• SOURCE DATA:
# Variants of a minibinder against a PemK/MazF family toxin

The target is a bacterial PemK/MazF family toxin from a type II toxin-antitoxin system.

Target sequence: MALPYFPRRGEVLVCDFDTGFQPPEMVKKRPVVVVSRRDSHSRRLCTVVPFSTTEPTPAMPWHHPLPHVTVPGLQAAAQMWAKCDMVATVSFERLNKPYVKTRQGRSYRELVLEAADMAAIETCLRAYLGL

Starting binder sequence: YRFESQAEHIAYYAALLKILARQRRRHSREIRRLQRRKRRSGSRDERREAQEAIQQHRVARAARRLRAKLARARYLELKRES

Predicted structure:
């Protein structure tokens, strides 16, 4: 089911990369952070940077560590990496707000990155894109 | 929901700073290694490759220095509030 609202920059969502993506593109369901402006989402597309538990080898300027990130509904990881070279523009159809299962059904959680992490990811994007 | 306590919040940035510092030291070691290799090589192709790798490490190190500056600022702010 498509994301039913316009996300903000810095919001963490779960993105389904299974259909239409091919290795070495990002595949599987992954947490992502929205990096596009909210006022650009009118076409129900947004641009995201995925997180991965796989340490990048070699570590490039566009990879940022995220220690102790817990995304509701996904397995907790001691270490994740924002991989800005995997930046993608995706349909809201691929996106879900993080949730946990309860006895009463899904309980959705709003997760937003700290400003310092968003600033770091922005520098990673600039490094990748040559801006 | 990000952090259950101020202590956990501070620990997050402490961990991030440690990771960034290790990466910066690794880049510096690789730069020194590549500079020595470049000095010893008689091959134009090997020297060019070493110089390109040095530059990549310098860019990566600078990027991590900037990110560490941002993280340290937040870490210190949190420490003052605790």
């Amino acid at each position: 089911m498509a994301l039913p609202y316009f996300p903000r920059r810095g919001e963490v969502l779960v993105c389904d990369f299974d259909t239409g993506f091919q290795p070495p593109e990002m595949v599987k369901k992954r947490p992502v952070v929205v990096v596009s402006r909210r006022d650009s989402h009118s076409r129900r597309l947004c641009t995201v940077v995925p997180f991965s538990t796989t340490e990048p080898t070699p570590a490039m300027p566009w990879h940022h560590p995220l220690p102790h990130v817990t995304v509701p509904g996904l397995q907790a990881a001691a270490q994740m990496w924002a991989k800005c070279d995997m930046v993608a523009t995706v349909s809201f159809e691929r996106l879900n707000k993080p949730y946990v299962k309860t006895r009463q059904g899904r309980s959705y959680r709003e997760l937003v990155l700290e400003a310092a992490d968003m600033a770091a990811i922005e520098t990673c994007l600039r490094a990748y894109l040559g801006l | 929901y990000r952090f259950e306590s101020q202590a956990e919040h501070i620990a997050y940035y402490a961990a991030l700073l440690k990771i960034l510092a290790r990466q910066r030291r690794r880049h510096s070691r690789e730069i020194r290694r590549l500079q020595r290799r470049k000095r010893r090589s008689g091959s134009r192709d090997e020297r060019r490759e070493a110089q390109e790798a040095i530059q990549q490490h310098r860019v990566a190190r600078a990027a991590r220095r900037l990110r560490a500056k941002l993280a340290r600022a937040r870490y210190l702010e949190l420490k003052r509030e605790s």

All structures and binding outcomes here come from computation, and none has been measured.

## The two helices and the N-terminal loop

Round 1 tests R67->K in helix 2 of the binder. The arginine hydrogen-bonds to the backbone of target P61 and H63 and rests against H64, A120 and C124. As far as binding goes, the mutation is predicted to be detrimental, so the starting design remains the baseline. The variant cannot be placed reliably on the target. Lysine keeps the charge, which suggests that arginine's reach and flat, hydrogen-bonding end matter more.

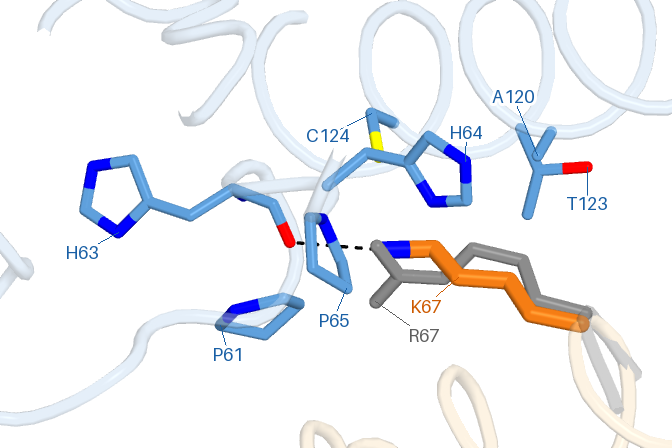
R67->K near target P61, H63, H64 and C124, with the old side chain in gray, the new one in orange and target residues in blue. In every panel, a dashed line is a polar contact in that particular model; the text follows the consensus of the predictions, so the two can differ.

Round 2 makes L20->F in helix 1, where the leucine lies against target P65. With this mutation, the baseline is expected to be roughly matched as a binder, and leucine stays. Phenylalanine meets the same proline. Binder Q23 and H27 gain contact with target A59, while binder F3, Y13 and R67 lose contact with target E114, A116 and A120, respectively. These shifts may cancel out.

• YOUR ASSIGNMENT:
Retype the records in full, exactly as given, and omit the pictures.

• SOLUTION TO THIS PROBLEM:
# Variants of a minibinder against a PemK/MazF family toxin

The target is a bacterial PemK/MazF family toxin from a type II toxin-antitoxin system.

Target sequence: MALPYFPRRGEVLVCDFDTGFQPPEMVKKRPVVVVSRRDSHSRRLCTVVPFSTTEPTPAMPWHHPLPHVTVPGLQAAAQMWAKCDMVATVSFERLNKPYVKTRQGRSYRELVLEAADMAAIETCLRAYLGL

Starting binder sequence: YRFESQAEHIAYYAALLKILARQRRRHSREIRRLQRRKRRSGSRDERREAQEAIQQHRVARAARRLRAKLARARYLELKRES

Predicted structure:
């Protein structure tokens, strides 16, 4: 089911990369952070940077560590990496707000990155894109 | 929901700073290694490759220095509030 609202920059969502993506593109369901402006989402597309538990080898300027990130509904990881070279523009159809299962059904959680992490990811994007 | 306590919040940035510092030291070691290799090589192709790798490490190190500056600022702010 498509994301039913316009996300903000810095919001963490779960993105389904299974259909239409091919290795070495990002595949599987992954947490992502929205990096596009909210006022650009009118076409129900947004641009995201995925997180991965796989340490990048070699570590490039566009990879940022995220220690102790817990995304509701996904397995907790001691270490994740924002991989800005995997930046993608995706349909809201691929996106879900993080949730946990309860006895009463899904309980959705709003997760937003700290400003310092968003600033770091922005520098990673600039490094990748040559801006 | 990000952090259950101020202590956990501070620990997050402490961990991030440690990771960034290790990466910066690794880049510096690789730069020194590549500079020595470049000095010893008689091959134009090997020297060019070493110089390109040095530059990549310098860019990566600078990027991590900037990110560490941002993280340290937040870490210190949190420490003052605790």
């Amino acid at each position: 089911m498509a994301l039913p609202y316009f996300p903000r920059r810095g919001e963490v969502l779960v993105c389904d990369f299974d259909t239409g993506f091919q290795p070495p593109e990002m595949v599987k369901k992954r947490p992502v952070v929205v990096v596009s402006r909210r006022d650009s989402h009118s076409r129900r597309l947004c641009t995201v940077v995925p997180f991965s538990t796989t340490e990048p080898t070699p570590a490039m300027p566009w990879h940022h560590p995220l220690p102790h990130v817990t995304v509701p509904g996904l397995q907790a990881a001691a270490q994740m990496w924002a991989k800005c070279d995997m930046v993608a523009t995706v349909s809201f159809e691929r996106l879900n707000k993080p949730y946990v299962k309860t006895r009463q059904g899904r309980s959705y959680r709003e997760l937003v990155l700290e400003a310092a992490d968003m600033a770091a990811i922005e520098t990673c994007l600039r490094a990748y894109l040559g801006l | 929901y990000r952090f259950e306590s101020q202590a956990e919040h501070i620990a997050y940035y402490a961990a991030l700073l440690k990771i960034l510092a290790r990466q910066r030291r690794r880049h510096s070691r690789e730069i020194r290694r590549l500079q020595r290799r470049k000095r010893r090589s008689g091959s134009r192709d090997e020297r060019r490759e070493a110089q390109e790798a040095i530059q990549q490490h310098r860019v990566a190190r600078a990027a991590r220095r900037l990110r560490a500056k941002l993280a340290r600022a937040r870490y210190l702010e949190l420490k003052r509030e605790s």

All structures and binding outcomes here come from computation, and none has been measured.

## The two helices and the N-terminal loop

Round 1 tests R67->K in helix 2 of the binder. The arginine hydrogen-bonds to the backbone of target P61 and H63 and rests against H64, A120 and C124. As far as binding goes, the mutation is predicted to be detrimental, so the starting design remains the baseline. The variant cannot be placed reliably on the target. Lysine keeps the charge, which suggests that arginine's reach and flat, hydrogen-bonding end matter more.

R67->K near target P61, H63, H64 and C124, with the old side chain in gray, the new one in orange and target residues in blue. In every panel, a dashed line is a polar contact in that particular model; the text follows the consensus of the predictions, so the two can differ.

Round 2 makes L20->F in helix 1, where the leucine lies against target P65. With this mutation, the baseline is expected to be roughly matched as a binder, and leucine stays. Phenylalanine meets the same proline. Binder Q23 and H27 gain contact with target A59, while binder F3, Y13 and R67 lose contact with target E114, A116 and A120, respectively. These shifts may cancel out.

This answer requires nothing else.